Data entries ->
= = = = = = =
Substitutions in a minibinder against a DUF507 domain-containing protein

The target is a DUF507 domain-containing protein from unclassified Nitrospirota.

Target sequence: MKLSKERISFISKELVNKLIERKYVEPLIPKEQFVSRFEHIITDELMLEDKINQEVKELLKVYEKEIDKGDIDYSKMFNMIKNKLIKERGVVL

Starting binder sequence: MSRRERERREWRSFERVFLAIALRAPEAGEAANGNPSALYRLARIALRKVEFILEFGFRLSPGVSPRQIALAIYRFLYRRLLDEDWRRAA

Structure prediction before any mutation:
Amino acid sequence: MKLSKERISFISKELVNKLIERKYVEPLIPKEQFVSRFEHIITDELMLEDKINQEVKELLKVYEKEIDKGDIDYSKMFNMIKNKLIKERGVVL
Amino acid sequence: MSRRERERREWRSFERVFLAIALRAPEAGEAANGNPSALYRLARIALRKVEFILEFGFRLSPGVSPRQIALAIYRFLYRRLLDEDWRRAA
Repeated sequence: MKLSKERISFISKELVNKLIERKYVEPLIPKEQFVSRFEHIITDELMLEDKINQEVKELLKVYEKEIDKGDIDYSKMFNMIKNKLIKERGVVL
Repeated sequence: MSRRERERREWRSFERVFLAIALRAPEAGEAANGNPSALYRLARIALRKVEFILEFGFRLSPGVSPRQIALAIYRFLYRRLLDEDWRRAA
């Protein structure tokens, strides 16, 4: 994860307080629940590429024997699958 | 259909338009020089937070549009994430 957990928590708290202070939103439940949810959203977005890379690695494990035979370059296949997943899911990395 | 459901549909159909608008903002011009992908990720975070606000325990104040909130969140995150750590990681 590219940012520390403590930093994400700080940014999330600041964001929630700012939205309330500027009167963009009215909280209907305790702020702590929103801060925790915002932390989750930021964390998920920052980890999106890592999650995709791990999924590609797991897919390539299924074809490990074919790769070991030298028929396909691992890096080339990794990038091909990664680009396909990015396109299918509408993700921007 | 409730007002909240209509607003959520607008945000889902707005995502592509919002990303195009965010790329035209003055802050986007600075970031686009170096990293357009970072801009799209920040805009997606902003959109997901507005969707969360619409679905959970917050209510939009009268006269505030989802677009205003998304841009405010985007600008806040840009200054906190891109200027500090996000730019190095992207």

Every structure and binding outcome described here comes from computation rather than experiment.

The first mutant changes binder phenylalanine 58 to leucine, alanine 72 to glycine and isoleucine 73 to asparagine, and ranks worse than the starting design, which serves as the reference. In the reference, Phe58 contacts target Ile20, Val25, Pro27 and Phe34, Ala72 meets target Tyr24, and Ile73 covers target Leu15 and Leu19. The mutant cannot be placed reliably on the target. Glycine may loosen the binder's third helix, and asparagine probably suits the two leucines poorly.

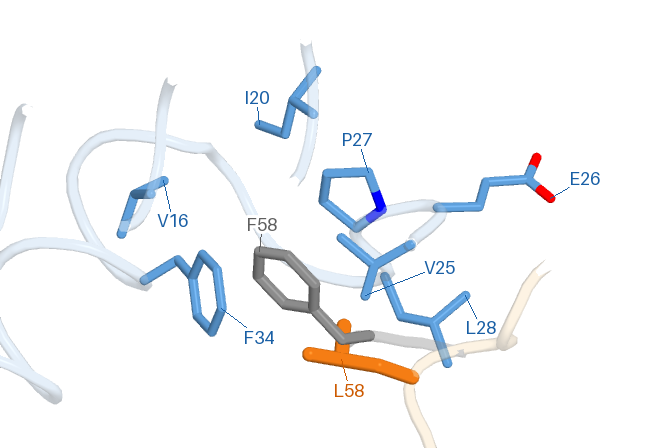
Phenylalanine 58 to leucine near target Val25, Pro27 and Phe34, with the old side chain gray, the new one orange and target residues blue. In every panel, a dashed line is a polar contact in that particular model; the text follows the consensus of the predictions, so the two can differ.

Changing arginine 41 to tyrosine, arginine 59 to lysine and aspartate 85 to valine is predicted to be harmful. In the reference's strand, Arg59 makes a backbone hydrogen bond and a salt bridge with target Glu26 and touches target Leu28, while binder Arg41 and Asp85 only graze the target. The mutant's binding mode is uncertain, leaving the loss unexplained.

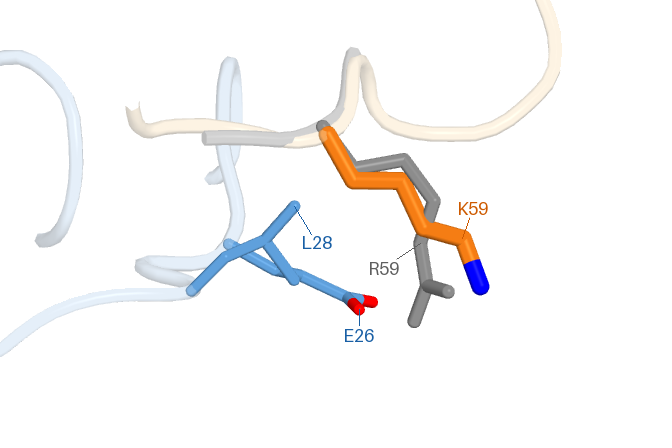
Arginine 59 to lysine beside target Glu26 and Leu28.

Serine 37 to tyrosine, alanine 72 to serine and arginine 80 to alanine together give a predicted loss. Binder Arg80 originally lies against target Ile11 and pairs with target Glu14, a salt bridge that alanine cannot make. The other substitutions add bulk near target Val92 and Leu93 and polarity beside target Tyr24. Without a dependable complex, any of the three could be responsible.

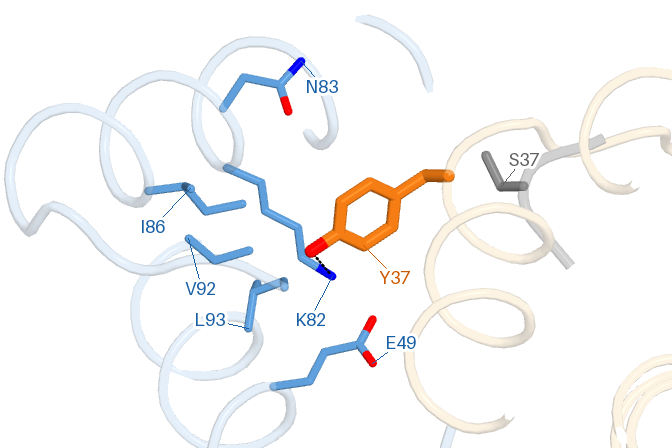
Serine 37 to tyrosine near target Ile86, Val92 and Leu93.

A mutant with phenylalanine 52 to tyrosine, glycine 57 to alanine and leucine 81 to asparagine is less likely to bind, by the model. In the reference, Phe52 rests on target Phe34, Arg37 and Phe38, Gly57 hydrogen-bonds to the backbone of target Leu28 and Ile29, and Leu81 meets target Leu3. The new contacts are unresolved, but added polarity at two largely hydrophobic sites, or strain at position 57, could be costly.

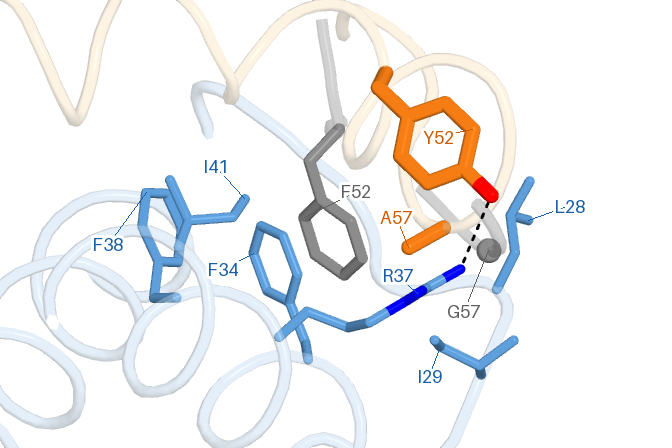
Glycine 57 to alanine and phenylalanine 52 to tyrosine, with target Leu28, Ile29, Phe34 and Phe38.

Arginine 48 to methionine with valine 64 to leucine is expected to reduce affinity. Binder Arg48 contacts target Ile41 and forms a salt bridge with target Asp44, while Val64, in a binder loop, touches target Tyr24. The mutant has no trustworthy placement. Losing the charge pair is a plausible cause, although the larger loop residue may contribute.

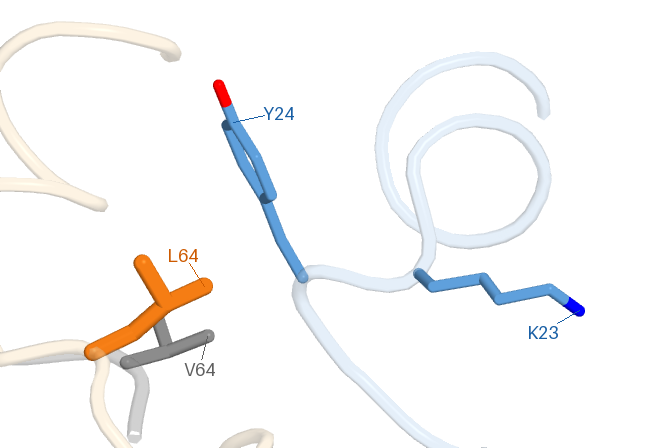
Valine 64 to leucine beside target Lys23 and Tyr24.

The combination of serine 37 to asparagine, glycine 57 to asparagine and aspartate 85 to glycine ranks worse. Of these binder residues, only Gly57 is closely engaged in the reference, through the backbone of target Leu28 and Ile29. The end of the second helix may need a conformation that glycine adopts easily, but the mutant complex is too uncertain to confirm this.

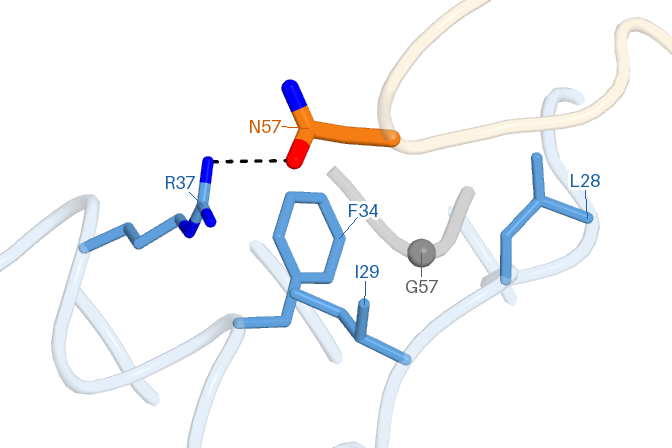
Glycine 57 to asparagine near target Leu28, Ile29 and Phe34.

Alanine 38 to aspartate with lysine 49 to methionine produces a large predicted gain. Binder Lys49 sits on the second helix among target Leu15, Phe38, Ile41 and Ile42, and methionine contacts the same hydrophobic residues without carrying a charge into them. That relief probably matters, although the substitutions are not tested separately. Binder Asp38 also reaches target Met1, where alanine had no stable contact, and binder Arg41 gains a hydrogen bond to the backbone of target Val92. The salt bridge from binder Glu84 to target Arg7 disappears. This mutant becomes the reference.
= = = = = = =
Exercise objective -> For the records above, give the number of lines that include the string "than", with nothing added.

Task output -> 2